— What needs to be done —
Any images in the records should be skipped; transcribe the rest exactly.

— Input for this task —
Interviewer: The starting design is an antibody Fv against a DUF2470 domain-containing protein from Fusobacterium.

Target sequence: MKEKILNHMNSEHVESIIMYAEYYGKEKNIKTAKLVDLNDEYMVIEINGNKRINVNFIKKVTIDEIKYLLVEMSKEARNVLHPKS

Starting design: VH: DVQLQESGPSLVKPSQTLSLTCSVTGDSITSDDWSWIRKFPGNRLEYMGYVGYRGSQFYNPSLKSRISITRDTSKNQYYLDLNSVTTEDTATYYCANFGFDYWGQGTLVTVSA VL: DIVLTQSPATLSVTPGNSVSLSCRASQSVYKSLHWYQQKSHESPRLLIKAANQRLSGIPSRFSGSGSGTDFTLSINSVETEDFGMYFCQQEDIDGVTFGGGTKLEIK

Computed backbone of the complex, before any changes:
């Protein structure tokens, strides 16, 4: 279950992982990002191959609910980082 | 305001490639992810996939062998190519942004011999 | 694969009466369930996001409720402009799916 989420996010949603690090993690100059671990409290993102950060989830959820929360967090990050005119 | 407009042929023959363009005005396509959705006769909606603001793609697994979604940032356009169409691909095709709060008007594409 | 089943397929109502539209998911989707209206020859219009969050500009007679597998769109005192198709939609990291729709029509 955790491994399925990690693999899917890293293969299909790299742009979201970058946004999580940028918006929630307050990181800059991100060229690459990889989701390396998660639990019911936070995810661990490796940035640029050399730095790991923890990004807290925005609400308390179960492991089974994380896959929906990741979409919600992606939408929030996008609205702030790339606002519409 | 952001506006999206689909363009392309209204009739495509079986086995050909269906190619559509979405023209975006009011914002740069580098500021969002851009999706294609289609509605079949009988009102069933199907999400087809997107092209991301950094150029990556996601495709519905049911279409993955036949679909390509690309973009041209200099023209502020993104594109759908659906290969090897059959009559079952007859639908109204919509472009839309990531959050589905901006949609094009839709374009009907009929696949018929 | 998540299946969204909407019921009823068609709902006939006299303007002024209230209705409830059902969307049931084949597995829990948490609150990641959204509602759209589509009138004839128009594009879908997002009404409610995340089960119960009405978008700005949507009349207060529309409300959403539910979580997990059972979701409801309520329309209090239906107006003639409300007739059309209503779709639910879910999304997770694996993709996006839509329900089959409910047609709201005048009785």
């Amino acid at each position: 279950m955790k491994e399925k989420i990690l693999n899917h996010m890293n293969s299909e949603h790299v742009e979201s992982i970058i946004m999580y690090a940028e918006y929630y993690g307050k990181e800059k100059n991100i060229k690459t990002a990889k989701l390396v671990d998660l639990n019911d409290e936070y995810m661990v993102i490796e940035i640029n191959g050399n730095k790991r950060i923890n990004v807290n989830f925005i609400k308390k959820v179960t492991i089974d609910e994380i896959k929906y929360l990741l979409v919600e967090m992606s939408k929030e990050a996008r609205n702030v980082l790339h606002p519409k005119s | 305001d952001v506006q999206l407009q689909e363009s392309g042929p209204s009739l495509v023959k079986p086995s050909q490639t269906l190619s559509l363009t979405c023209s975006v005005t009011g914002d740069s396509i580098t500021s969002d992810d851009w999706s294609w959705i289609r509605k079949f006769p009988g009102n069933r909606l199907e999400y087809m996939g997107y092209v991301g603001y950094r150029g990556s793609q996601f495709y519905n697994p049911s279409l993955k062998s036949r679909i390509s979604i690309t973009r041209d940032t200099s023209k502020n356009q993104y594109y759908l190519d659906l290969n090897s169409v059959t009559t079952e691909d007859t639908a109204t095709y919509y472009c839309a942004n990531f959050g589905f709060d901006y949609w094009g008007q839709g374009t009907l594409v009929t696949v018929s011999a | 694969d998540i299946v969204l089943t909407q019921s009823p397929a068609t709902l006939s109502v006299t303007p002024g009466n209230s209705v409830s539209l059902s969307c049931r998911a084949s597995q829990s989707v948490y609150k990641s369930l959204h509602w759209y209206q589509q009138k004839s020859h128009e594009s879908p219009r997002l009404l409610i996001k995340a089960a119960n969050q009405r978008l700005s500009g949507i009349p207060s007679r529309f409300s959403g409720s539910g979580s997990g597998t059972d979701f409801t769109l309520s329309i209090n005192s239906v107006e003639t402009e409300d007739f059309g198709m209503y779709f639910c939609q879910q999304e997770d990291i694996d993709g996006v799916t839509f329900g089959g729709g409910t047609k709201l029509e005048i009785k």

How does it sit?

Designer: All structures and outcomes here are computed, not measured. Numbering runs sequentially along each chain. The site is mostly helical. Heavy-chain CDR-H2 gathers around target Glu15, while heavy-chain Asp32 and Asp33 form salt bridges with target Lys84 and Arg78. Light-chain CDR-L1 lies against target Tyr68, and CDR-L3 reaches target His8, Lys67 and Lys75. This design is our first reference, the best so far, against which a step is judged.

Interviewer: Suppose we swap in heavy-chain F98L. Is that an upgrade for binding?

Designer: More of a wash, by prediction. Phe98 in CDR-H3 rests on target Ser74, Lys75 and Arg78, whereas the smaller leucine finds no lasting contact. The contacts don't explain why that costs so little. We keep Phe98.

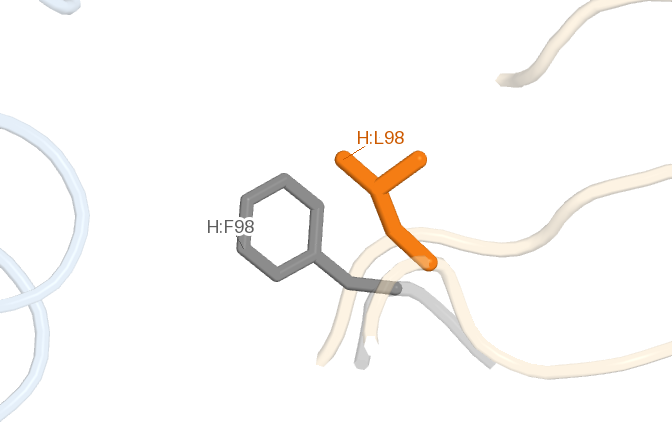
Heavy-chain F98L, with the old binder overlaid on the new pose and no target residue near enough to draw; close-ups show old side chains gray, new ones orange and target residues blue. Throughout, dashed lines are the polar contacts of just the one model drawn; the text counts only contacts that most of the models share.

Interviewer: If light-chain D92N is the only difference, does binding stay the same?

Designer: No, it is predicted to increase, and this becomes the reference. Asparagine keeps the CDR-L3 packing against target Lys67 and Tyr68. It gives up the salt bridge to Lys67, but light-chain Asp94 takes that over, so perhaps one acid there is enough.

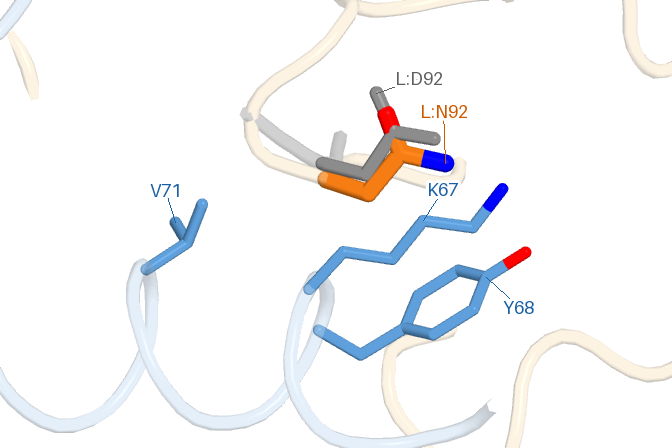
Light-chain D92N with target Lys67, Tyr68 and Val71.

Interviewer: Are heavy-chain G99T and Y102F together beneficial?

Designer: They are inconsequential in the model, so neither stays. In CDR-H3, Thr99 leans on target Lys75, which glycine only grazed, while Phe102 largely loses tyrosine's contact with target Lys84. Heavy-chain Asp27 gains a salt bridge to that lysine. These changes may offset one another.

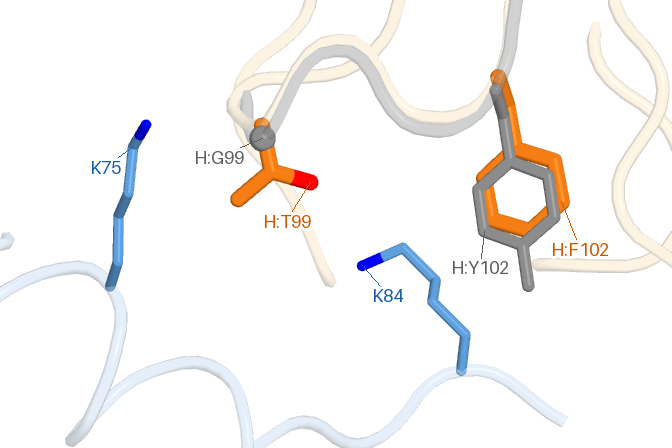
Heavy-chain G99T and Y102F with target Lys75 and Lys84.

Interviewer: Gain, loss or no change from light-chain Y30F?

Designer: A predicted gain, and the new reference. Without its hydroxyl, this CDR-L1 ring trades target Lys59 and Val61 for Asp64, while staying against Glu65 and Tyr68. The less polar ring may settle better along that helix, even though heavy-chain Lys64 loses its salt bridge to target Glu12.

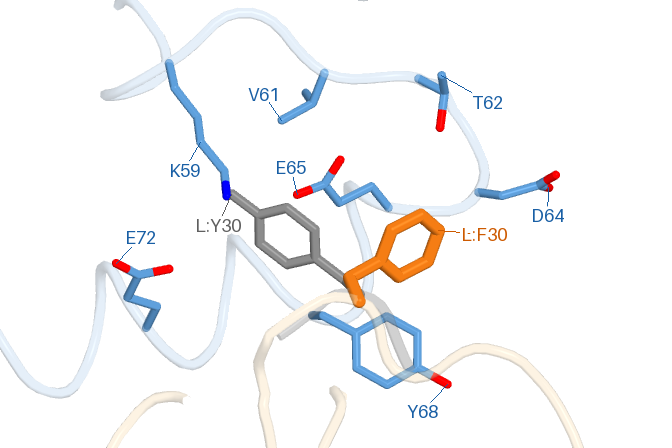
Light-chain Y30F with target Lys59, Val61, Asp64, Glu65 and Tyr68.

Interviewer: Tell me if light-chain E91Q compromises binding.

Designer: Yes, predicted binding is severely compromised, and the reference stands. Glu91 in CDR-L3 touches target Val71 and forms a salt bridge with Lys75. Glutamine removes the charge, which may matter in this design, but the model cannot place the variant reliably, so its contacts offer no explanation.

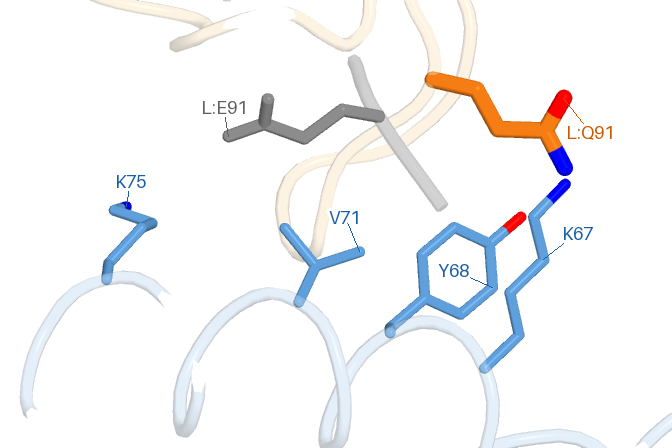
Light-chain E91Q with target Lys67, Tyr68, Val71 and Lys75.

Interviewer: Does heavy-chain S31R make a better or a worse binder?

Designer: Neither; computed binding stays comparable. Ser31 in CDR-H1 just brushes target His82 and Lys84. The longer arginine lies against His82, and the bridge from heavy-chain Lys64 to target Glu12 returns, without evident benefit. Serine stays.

— Response —
Interviewer: The starting design is an antibody Fv against a DUF2470 domain-containing protein from Fusobacterium.

Target sequence: MKEKILNHMNSEHVESIIMYAEYYGKEKNIKTAKLVDLNDEYMVIEINGNKRINVNFIKKVTIDEIKYLLVEMSKEARNVLHPKS

Starting design: VH: DVQLQESGPSLVKPSQTLSLTCSVTGDSITSDDWSWIRKFPGNRLEYMGYVGYRGSQFYNPSLKSRISITRDTSKNQYYLDLNSVTTEDTATYYCANFGFDYWGQGTLVTVSA VL: DIVLTQSPATLSVTPGNSVSLSCRASQSVYKSLHWYQQKSHESPRLLIKAANQRLSGIPSRFSGSGSGTDFTLSINSVETEDFGMYFCQQEDIDGVTFGGGTKLEIK

Computed backbone of the complex, before any changes:
């Protein structure tokens, strides 16, 4: 279950992982990002191959609910980082 | 305001490639992810996939062998190519942004011999 | 694969009466369930996001409720402009799916 989420996010949603690090993690100059671990409290993102950060989830959820929360967090990050005119 | 407009042929023959363009005005396509959705006769909606603001793609697994979604940032356009169409691909095709709060008007594409 | 089943397929109502539209998911989707209206020859219009969050500009007679597998769109005192198709939609990291729709029509 955790491994399925990690693999899917890293293969299909790299742009979201970058946004999580940028918006929630307050990181800059991100060229690459990889989701390396998660639990019911936070995810661990490796940035640029050399730095790991923890990004807290925005609400308390179960492991089974994380896959929906990741979409919600992606939408929030996008609205702030790339606002519409 | 952001506006999206689909363009392309209204009739495509079986086995050909269906190619559509979405023209975006009011914002740069580098500021969002851009999706294609289609509605079949009988009102069933199907999400087809997107092209991301950094150029990556996601495709519905049911279409993955036949679909390509690309973009041209200099023209502020993104594109759908659906290969090897059959009559079952007859639908109204919509472009839309990531959050589905901006949609094009839709374009009907009929696949018929 | 998540299946969204909407019921009823068609709902006939006299303007002024209230209705409830059902969307049931084949597995829990948490609150990641959204509602759209589509009138004839128009594009879908997002009404409610995340089960119960009405978008700005949507009349207060529309409300959403539910979580997990059972979701409801309520329309209090239906107006003639409300007739059309209503779709639910879910999304997770694996993709996006839509329900089959409910047609709201005048009785």
């Amino acid at each position: 279950m955790k491994e399925k989420i990690l693999n899917h996010m890293n293969s299909e949603h790299v742009e979201s992982i970058i946004m999580y690090a940028e918006y929630y993690g307050k990181e800059k100059n991100i060229k690459t990002a990889k989701l390396v671990d998660l639990n019911d409290e936070y995810m661990v993102i490796e940035i640029n191959g050399n730095k790991r950060i923890n990004v807290n989830f925005i609400k308390k959820v179960t492991i089974d609910e994380i896959k929906y929360l990741l979409v919600e967090m992606s939408k929030e990050a996008r609205n702030v980082l790339h606002p519409k005119s | 305001d952001v506006q999206l407009q689909e363009s392309g042929p209204s009739l495509v023959k079986p086995s050909q490639t269906l190619s559509l363009t979405c023209s975006v005005t009011g914002d740069s396509i580098t500021s969002d992810d851009w999706s294609w959705i289609r509605k079949f006769p009988g009102n069933r909606l199907e999400y087809m996939g997107y092209v991301g603001y950094r150029g990556s793609q996601f495709y519905n697994p049911s279409l993955k062998s036949r679909i390509s979604i690309t973009r041209d940032t200099s023209k502020n356009q993104y594109y759908l190519d659906l290969n090897s169409v059959t009559t079952e691909d007859t639908a109204t095709y919509y472009c839309a942004n990531f959050g589905f709060d901006y949609w094009g008007q839709g374009t009907l594409v009929t696949v018929s011999a | 694969d998540i299946v969204l089943t909407q019921s009823p397929a068609t709902l006939s109502v006299t303007p002024g009466n209230s209705v409830s539209l059902s969307c049931r998911a084949s597995q829990s989707v948490y609150k990641s369930l959204h509602w759209y209206q589509q009138k004839s020859h128009e594009s879908p219009r997002l009404l409610i996001k995340a089960a119960n969050q009405r978008l700005s500009g949507i009349p207060s007679r529309f409300s959403g409720s539910g979580s997990g597998t059972d979701f409801t769109l309520s329309i209090n005192s239906v107006e003639t402009e409300d007739f059309g198709m209503y779709f639910c939609q879910q999304e997770d990291i694996d993709g996006v799916t839509f329900g089959g729709g409910t047609k709201l029509e005048i009785k």

How does it sit?

Designer: All structures and outcomes here are computed, not measured. Numbering runs sequentially along each chain. The site is mostly helical. Heavy-chain CDR-H2 gathers around target Glu15, while heavy-chain Asp32 and Asp33 form salt bridges with target Lys84 and Arg78. Light-chain CDR-L1 lies against target Tyr68, and CDR-L3 reaches target His8, Lys67 and Lys75. This design is our first reference, the best so far, against which a step is judged.

Interviewer: Suppose we swap in heavy-chain F98L. Is that an upgrade for binding?

Designer: More of a wash, by prediction. Phe98 in CDR-H3 rests on target Ser74, Lys75 and Arg78, whereas the smaller leucine finds no lasting contact. The contacts don't explain why that costs so little. We keep Phe98.

Heavy-chain F98L, with the old binder overlaid on the new pose and no target residue near enough to draw; close-ups show old side chains gray, new ones orange and target residues blue. Throughout, dashed lines are the polar contacts of just the one model drawn; the text counts only contacts that most of the models share.

Interviewer: If light-chain D92N is the only difference, does binding stay the same?

Designer: No, it is predicted to increase, and this becomes the reference. Asparagine keeps the CDR-L3 packing against target Lys67 and Tyr68. It gives up the salt bridge to Lys67, but light-chain Asp94 takes that over, so perhaps one acid there is enough.

Light-chain D92N with target Lys67, Tyr68 and Val71.

Interviewer: Are heavy-chain G99T and Y102F together beneficial?

Designer: They are inconsequential in the model, so neither stays. In CDR-H3, Thr99 leans on target Lys75, which glycine only grazed, while Phe102 largely loses tyrosine's contact with target Lys84. Heavy-chain Asp27 gains a salt bridge to that lysine. These changes may offset one another.

Heavy-chain G99T and Y102F with target Lys75 and Lys84.

Interviewer: Gain, loss or no change from light-chain Y30F?

Designer: A predicted gain, and the new reference. Without its hydroxyl, this CDR-L1 ring trades target Lys59 and Val61 for Asp64, while staying against Glu65 and Tyr68. The less polar ring may settle better along that helix, even though heavy-chain Lys64 loses its salt bridge to target Glu12.

Light-chain Y30F with target Lys59, Val61, Asp64, Glu65 and Tyr68.

Interviewer: Tell me if light-chain E91Q compromises binding.

Designer: Yes, predicted binding is severely compromised, and the reference stands. Glu91 in CDR-L3 touches target Val71 and forms a salt bridge with Lys75. Glutamine removes the charge, which may matter in this design, but the model cannot place the variant reliably, so its contacts offer no explanation.

Light-chain E91Q with target Lys67, Tyr68, Val71 and Lys75.

Interviewer: Does heavy-chain S31R make a better or a worse binder?

Designer: Neither; computed binding stays comparable. Ser31 in CDR-H1 just brushes target His82 and Lys84. The longer arginine lies against His82, and the bridge from heavy-chain Lys64 to target Glu12 returns, without evident benefit. Serine stays.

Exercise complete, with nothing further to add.